На десятый год, однако, больной объявил себя полностью выздоровевшим и избавившимся от всех мучивших его расстройств. Я был крайне удивлен, так как теоретически он был неизлечим. Заметив мое изумление, он сказал, улыбнувшись (цитирую): „Больше всего я благодарен вам за безупречные чуткость и терпение, позволившие перехитрить болезненный источник невроза. Теперь я готов вам рассказать о нем. Если бы я мог раньше спокойно говорить об этом, то на первой же консультации рассказал бы все. Но тогда мои отношения с вами не сложились бы. Куда бы я тогда обратился? Я оказался бы моральным банкротом. За десять лет я научился доверять вам, и по мере роста моего доверия улучшалось и мое состояние. Я выздоровел, потому что этот постепенный процесс восстановил мою веру в самого себя. Теперь у меня достаточно сил, чтобы обсуждать терзавшую меня проблему“.

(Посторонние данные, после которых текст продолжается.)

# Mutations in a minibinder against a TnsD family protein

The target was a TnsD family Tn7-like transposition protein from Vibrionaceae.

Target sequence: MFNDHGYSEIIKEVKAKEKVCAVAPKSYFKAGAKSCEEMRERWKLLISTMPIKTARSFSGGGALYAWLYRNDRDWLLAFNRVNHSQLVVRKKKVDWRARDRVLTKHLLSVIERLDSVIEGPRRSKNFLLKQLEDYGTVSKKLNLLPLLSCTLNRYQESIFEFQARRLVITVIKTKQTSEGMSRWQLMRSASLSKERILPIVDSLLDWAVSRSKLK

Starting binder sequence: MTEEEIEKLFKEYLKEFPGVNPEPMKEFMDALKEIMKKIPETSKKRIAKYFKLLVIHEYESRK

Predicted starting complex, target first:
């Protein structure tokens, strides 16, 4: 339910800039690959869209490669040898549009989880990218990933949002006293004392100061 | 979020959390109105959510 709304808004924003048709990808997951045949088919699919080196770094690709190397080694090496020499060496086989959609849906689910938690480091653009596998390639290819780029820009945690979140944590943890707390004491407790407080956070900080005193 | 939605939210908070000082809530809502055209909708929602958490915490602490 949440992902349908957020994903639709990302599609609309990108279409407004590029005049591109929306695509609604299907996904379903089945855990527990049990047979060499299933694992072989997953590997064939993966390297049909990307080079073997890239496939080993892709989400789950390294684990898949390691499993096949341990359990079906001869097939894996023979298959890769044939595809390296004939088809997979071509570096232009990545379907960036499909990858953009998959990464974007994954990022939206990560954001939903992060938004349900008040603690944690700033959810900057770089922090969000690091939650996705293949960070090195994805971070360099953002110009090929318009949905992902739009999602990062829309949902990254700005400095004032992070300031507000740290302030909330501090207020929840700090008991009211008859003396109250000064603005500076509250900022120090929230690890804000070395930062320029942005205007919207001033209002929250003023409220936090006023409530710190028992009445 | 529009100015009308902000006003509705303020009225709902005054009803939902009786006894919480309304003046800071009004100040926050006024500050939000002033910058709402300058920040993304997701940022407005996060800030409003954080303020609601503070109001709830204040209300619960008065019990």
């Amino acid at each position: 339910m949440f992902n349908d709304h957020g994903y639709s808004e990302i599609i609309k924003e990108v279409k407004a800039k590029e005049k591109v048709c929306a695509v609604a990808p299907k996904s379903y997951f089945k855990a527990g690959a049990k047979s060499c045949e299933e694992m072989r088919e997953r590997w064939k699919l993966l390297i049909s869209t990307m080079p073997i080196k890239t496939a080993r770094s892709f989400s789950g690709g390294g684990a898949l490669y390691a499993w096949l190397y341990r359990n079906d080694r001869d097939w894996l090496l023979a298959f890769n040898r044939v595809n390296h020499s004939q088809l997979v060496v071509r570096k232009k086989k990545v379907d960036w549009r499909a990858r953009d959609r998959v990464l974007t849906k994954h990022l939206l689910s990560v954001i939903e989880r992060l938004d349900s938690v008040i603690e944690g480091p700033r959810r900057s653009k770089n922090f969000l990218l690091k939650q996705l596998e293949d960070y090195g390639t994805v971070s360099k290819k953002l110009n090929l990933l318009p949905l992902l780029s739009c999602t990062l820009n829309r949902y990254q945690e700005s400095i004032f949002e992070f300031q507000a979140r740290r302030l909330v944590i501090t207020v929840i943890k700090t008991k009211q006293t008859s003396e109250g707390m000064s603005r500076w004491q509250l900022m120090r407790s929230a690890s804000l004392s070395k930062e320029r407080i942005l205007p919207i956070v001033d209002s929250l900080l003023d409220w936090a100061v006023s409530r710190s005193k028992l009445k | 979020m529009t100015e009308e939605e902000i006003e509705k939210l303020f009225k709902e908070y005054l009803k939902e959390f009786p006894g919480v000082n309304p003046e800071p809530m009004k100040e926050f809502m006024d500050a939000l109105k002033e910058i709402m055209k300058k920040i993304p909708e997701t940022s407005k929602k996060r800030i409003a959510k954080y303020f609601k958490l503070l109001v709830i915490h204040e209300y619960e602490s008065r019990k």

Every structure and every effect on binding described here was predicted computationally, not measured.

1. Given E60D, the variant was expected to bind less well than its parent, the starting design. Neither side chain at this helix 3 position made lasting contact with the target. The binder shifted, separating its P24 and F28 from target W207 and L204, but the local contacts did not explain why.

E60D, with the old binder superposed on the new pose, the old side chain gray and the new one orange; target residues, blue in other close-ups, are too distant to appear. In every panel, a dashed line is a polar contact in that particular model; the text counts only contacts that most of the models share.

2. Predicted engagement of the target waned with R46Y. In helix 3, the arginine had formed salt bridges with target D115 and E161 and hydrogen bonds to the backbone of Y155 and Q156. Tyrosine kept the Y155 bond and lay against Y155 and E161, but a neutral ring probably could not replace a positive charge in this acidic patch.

Затем он с опустошающей откровенностью рассказал свою боль, и тогда я понял, почему процесс лечения проходил в такой необычной форме. Дело в том, что пережитый пациентом шок был такой силы, что он не мог в одиночку противостоять ему. Он нуждался в чьей-то поддержке, а терапевтическая задача заключалась здесь не столько в применении клинической теории, сколько в постепенном восстановлении доверия.

Случаи, подобные описанному, научили меня приспосабливать методику к особенностям конкретного пациента, а не углубляться в общетеоретические размышления, которые могут оказаться неприменимыми на практике. Накопленное за шестьдесят лет практики знание человеческой природы научило меня рассматривать каждый случай болезни как новый, к которому я должен подобрать особый ключ. Иногда я, не колеблясь, погружался в тщательный анализ событий и фантазий детства; другой раз начинал с верхушки, даже если это означало головокружительный подъем к вершинам отвлеченной метафизической мысли. Главное—понять язык индивидуальности больного и вместе с его подсознанием на ощупь пробираться к свету. И здесь от случая к случаю могут требоваться совершенно разные приемы.